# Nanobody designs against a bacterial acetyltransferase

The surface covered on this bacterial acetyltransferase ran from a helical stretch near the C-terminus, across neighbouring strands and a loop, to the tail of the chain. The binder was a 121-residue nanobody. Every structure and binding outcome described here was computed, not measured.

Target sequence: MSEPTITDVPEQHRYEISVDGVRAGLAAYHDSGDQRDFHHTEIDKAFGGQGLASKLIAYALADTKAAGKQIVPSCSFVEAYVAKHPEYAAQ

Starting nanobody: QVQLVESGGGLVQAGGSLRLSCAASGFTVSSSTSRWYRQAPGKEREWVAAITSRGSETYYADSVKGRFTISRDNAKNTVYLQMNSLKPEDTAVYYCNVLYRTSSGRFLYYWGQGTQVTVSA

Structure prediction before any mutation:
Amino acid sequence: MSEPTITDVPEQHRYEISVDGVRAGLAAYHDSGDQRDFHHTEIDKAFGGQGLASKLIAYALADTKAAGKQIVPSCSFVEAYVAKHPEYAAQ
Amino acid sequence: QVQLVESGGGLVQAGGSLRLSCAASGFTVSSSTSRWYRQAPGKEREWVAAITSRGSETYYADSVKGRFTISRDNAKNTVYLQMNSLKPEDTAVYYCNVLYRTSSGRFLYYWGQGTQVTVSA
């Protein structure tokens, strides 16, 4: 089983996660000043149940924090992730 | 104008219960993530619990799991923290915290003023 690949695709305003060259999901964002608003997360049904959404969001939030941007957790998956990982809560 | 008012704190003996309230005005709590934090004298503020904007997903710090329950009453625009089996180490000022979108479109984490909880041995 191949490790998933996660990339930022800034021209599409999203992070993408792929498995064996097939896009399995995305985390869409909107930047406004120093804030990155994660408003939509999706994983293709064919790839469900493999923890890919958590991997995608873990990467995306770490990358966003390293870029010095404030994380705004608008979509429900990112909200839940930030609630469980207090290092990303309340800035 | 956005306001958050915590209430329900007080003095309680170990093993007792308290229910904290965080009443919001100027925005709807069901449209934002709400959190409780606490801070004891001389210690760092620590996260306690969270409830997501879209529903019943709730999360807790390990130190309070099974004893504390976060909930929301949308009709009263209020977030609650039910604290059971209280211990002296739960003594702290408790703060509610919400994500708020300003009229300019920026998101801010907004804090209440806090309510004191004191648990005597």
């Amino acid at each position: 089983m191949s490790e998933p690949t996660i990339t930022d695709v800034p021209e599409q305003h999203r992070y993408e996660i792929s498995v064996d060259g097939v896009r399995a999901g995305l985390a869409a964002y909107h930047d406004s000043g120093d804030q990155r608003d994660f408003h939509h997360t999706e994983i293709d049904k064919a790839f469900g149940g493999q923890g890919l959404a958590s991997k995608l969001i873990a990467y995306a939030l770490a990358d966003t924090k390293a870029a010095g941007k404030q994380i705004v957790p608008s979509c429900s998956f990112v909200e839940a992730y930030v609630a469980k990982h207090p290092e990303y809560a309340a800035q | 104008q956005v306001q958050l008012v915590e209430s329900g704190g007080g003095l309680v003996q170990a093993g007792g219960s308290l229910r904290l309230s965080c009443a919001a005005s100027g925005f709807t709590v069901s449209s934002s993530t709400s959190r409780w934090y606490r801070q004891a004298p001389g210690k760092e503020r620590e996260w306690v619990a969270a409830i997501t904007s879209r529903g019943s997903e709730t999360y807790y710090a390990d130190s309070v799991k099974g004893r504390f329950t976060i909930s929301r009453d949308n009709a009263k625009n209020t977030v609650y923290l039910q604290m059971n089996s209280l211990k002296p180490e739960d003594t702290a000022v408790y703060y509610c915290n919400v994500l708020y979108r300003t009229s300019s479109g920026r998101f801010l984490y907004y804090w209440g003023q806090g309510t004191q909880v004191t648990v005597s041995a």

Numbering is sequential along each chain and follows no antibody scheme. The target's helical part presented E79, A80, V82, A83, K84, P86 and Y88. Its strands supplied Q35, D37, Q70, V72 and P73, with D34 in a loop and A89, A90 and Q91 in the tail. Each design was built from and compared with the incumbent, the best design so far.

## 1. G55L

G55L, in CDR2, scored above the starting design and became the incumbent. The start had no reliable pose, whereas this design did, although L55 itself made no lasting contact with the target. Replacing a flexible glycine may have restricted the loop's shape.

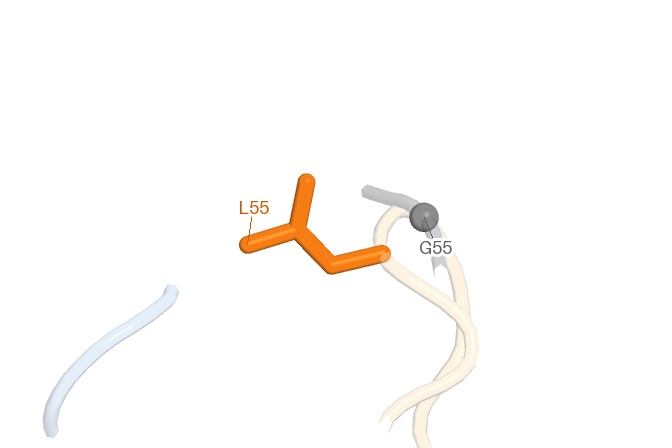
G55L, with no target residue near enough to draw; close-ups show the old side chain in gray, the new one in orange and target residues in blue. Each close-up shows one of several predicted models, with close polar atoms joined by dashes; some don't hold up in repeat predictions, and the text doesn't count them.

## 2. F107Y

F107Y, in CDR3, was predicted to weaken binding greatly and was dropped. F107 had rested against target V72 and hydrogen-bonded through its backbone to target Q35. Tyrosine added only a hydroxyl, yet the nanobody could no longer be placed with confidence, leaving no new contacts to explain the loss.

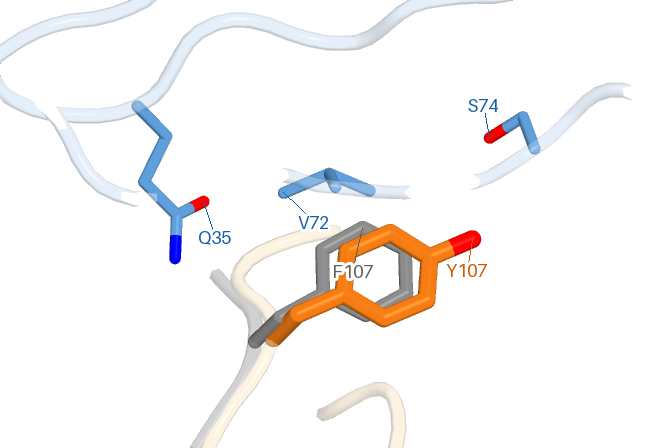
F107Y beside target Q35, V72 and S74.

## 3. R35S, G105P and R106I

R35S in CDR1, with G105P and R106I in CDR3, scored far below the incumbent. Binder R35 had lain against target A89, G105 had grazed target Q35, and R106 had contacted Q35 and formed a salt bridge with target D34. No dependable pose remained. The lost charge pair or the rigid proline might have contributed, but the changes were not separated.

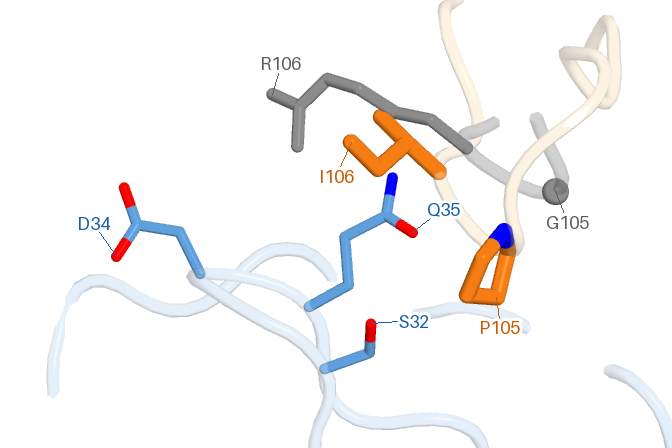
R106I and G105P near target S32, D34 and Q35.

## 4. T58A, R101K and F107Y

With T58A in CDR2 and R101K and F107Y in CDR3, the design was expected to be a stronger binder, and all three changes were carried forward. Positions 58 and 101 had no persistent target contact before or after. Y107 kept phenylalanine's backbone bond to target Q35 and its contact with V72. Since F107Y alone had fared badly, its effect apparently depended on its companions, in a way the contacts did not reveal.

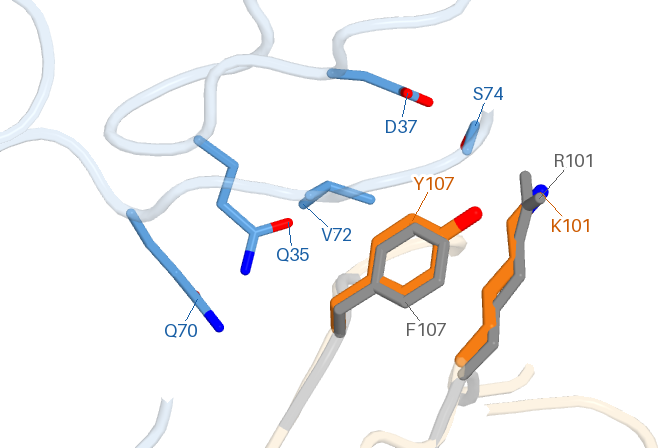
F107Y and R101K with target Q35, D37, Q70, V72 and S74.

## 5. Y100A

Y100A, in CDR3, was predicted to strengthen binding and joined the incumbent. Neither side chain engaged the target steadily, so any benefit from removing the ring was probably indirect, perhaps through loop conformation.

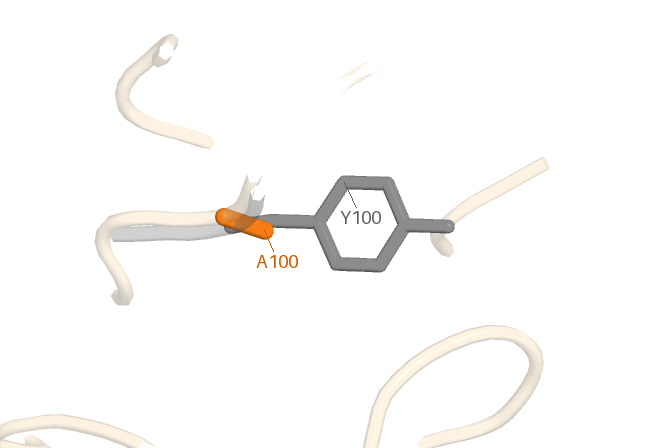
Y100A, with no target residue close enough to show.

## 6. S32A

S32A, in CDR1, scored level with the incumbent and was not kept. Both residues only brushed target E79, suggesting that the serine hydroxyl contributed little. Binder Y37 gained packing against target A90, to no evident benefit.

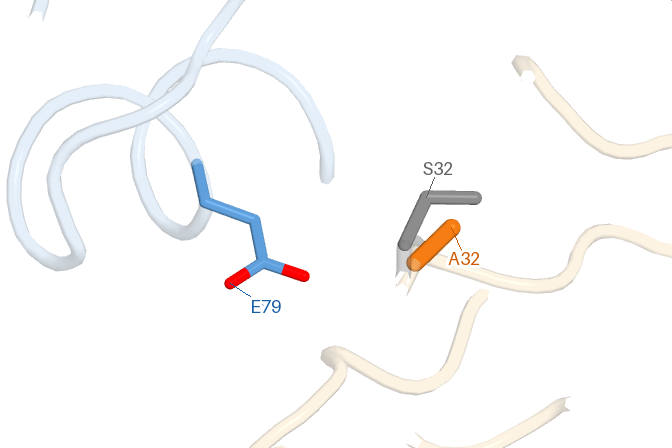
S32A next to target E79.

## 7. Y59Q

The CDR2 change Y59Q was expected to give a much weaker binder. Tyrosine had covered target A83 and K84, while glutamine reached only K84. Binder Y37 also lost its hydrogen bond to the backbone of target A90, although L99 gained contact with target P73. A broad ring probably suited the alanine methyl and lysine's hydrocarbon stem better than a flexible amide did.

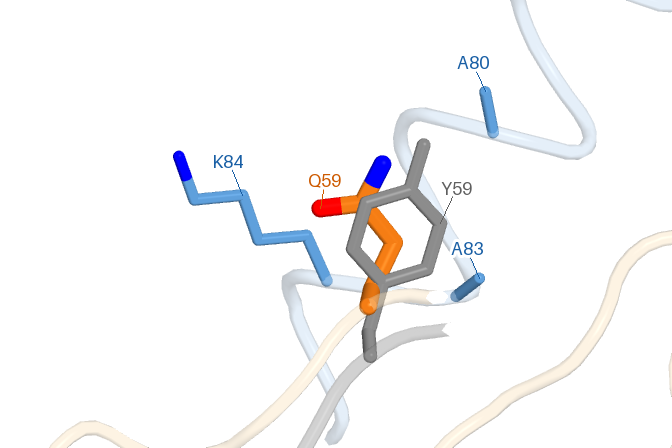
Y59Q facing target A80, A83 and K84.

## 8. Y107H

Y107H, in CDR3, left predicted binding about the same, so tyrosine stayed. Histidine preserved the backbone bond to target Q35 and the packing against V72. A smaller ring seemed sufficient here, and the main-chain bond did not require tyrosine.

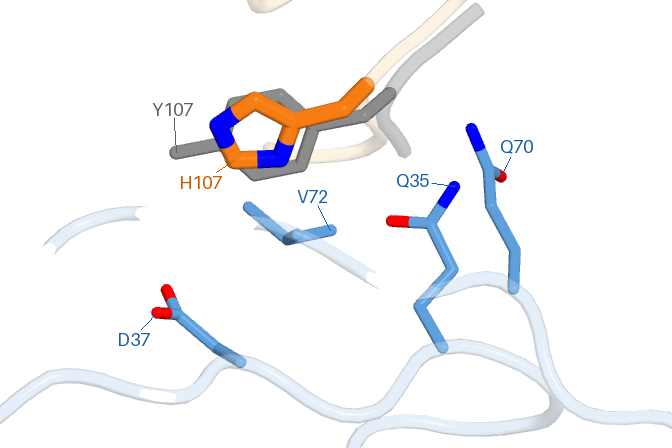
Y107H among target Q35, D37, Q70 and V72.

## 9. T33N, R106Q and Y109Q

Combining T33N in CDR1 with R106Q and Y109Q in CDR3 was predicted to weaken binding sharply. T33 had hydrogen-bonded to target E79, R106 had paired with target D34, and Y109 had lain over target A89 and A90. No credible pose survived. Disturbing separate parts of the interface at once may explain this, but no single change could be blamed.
◆ ◆ ◆ ◆ ◆
Exercise details: Print the data word for word and omit the pictures.

Answer to the exercise:
# Nanobody designs against a bacterial acetyltransferase

The surface covered on this bacterial acetyltransferase ran from a helical stretch near the C-terminus, across neighbouring strands and a loop, to the tail of the chain. The binder was a 121-residue nanobody. Every structure and binding outcome described here was computed, not measured.

Target sequence: MSEPTITDVPEQHRYEISVDGVRAGLAAYHDSGDQRDFHHTEIDKAFGGQGLASKLIAYALADTKAAGKQIVPSCSFVEAYVAKHPEYAAQ

Starting nanobody: QVQLVESGGGLVQAGGSLRLSCAASGFTVSSSTSRWYRQAPGKEREWVAAITSRGSETYYADSVKGRFTISRDNAKNTVYLQMNSLKPEDTAVYYCNVLYRTSSGRFLYYWGQGTQVTVSA

Structure prediction before any mutation:
Amino acid sequence: MSEPTITDVPEQHRYEISVDGVRAGLAAYHDSGDQRDFHHTEIDKAFGGQGLASKLIAYALADTKAAGKQIVPSCSFVEAYVAKHPEYAAQ
Amino acid sequence: QVQLVESGGGLVQAGGSLRLSCAASGFTVSSSTSRWYRQAPGKEREWVAAITSRGSETYYADSVKGRFTISRDNAKNTVYLQMNSLKPEDTAVYYCNVLYRTSSGRFLYYWGQGTQVTVSA
């Protein structure tokens, strides 16, 4: 089983996660000043149940924090992730 | 104008219960993530619990799991923290915290003023 690949695709305003060259999901964002608003997360049904959404969001939030941007957790998956990982809560 | 008012704190003996309230005005709590934090004298503020904007997903710090329950009453625009089996180490000022979108479109984490909880041995 191949490790998933996660990339930022800034021209599409999203992070993408792929498995064996097939896009399995995305985390869409909107930047406004120093804030990155994660408003939509999706994983293709064919790839469900493999923890890919958590991997995608873990990467995306770490990358966003390293870029010095404030994380705004608008979509429900990112909200839940930030609630469980207090290092990303309340800035 | 956005306001958050915590209430329900007080003095309680170990093993007792308290229910904290965080009443919001100027925005709807069901449209934002709400959190409780606490801070004891001389210690760092620590996260306690969270409830997501879209529903019943709730999360807790390990130190309070099974004893504390976060909930929301949308009709009263209020977030609650039910604290059971209280211990002296739960003594702290408790703060509610919400994500708020300003009229300019920026998101801010907004804090209440806090309510004191004191648990005597």
């Amino acid at each position: 089983m191949s490790e998933p690949t996660i990339t930022d695709v800034p021209e599409q305003h999203r992070y993408e996660i792929s498995v064996d060259g097939v896009r399995a999901g995305l985390a869409a964002y909107h930047d406004s000043g120093d804030q990155r608003d994660f408003h939509h997360t999706e994983i293709d049904k064919a790839f469900g149940g493999q923890g890919l959404a958590s991997k995608l969001i873990a990467y995306a939030l770490a990358d966003t924090k390293a870029a010095g941007k404030q994380i705004v957790p608008s979509c429900s998956f990112v909200e839940a992730y930030v609630a469980k990982h207090p290092e990303y809560a309340a800035q | 104008q956005v306001q958050l008012v915590e209430s329900g704190g007080g003095l309680v003996q170990a093993g007792g219960s308290l229910r904290l309230s965080c009443a919001a005005s100027g925005f709807t709590v069901s449209s934002s993530t709400s959190r409780w934090y606490r801070q004891a004298p001389g210690k760092e503020r620590e996260w306690v619990a969270a409830i997501t904007s879209r529903g019943s997903e709730t999360y807790y710090a390990d130190s309070v799991k099974g004893r504390f329950t976060i909930s929301r009453d949308n009709a009263k625009n209020t977030v609650y923290l039910q604290m059971n089996s209280l211990k002296p180490e739960d003594t702290a000022v408790y703060y509610c915290n919400v994500l708020y979108r300003t009229s300019s479109g920026r998101f801010l984490y907004y804090w209440g003023q806090g309510t004191q909880v004191t648990v005597s041995a």

Numbering is sequential along each chain and follows no antibody scheme. The target's helical part presented E79, A80, V82, A83, K84, P86 and Y88. Its strands supplied Q35, D37, Q70, V72 and P73, with D34 in a loop and A89, A90 and Q91 in the tail. Each design was built from and compared with the incumbent, the best design so far.

## 1. G55L

G55L, in CDR2, scored above the starting design and became the incumbent. The start had no reliable pose, whereas this design did, although L55 itself made no lasting contact with the target. Replacing a flexible glycine may have restricted the loop's shape.

G55L, with no target residue near enough to draw; close-ups show the old side chain in gray, the new one in orange and target residues in blue. Each close-up shows one of several predicted models, with close polar atoms joined by dashes; some don't hold up in repeat predictions, and the text doesn't count them.

## 2. F107Y

F107Y, in CDR3, was predicted to weaken binding greatly and was dropped. F107 had rested against target V72 and hydrogen-bonded through its backbone to target Q35. Tyrosine added only a hydroxyl, yet the nanobody could no longer be placed with confidence, leaving no new contacts to explain the loss.

F107Y beside target Q35, V72 and S74.

## 3. R35S, G105P and R106I

R35S in CDR1, with G105P and R106I in CDR3, scored far below the incumbent. Binder R35 had lain against target A89, G105 had grazed target Q35, and R106 had contacted Q35 and formed a salt bridge with target D34. No dependable pose remained. The lost charge pair or the rigid proline might have contributed, but the changes were not separated.

R106I and G105P near target S32, D34 and Q35.

## 4. T58A, R101K and F107Y

With T58A in CDR2 and R101K and F107Y in CDR3, the design was expected to be a stronger binder, and all three changes were carried forward. Positions 58 and 101 had no persistent target contact before or after. Y107 kept phenylalanine's backbone bond to target Q35 and its contact with V72. Since F107Y alone had fared badly, its effect apparently depended on its companions, in a way the contacts did not reveal.

F107Y and R101K with target Q35, D37, Q70, V72 and S74.

## 5. Y100A

Y100A, in CDR3, was predicted to strengthen binding and joined the incumbent. Neither side chain engaged the target steadily, so any benefit from removing the ring was probably indirect, perhaps through loop conformation.

Y100A, with no target residue close enough to show.

## 6. S32A

S32A, in CDR1, scored level with the incumbent and was not kept. Both residues only brushed target E79, suggesting that the serine hydroxyl contributed little. Binder Y37 gained packing against target A90, to no evident benefit.

S32A next to target E79.

## 7. Y59Q

The CDR2 change Y59Q was expected to give a much weaker binder. Tyrosine had covered target A83 and K84, while glutamine reached only K84. Binder Y37 also lost its hydrogen bond to the backbone of target A90, although L99 gained contact with target P73. A broad ring probably suited the alanine methyl and lysine's hydrocarbon stem better than a flexible amide did.

Y59Q facing target A80, A83 and K84.

## 8. Y107H

Y107H, in CDR3, left predicted binding about the same, so tyrosine stayed. Histidine preserved the backbone bond to target Q35 and the packing against V72. A smaller ring seemed sufficient here, and the main-chain bond did not require tyrosine.

Y107H among target Q35, D37, Q70 and V72.

## 9. T33N, R106Q and Y109Q

Combining T33N in CDR1 with R106Q and Y109Q in CDR3 was predicted to weaken binding sharply. T33 had hydrogen-bonded to target E79, R106 had paired with target D34, and Y109 had lain over target A89 and A90. No credible pose survived. Disturbing separate parts of the interface at once may explain this, but no single change could be blamed.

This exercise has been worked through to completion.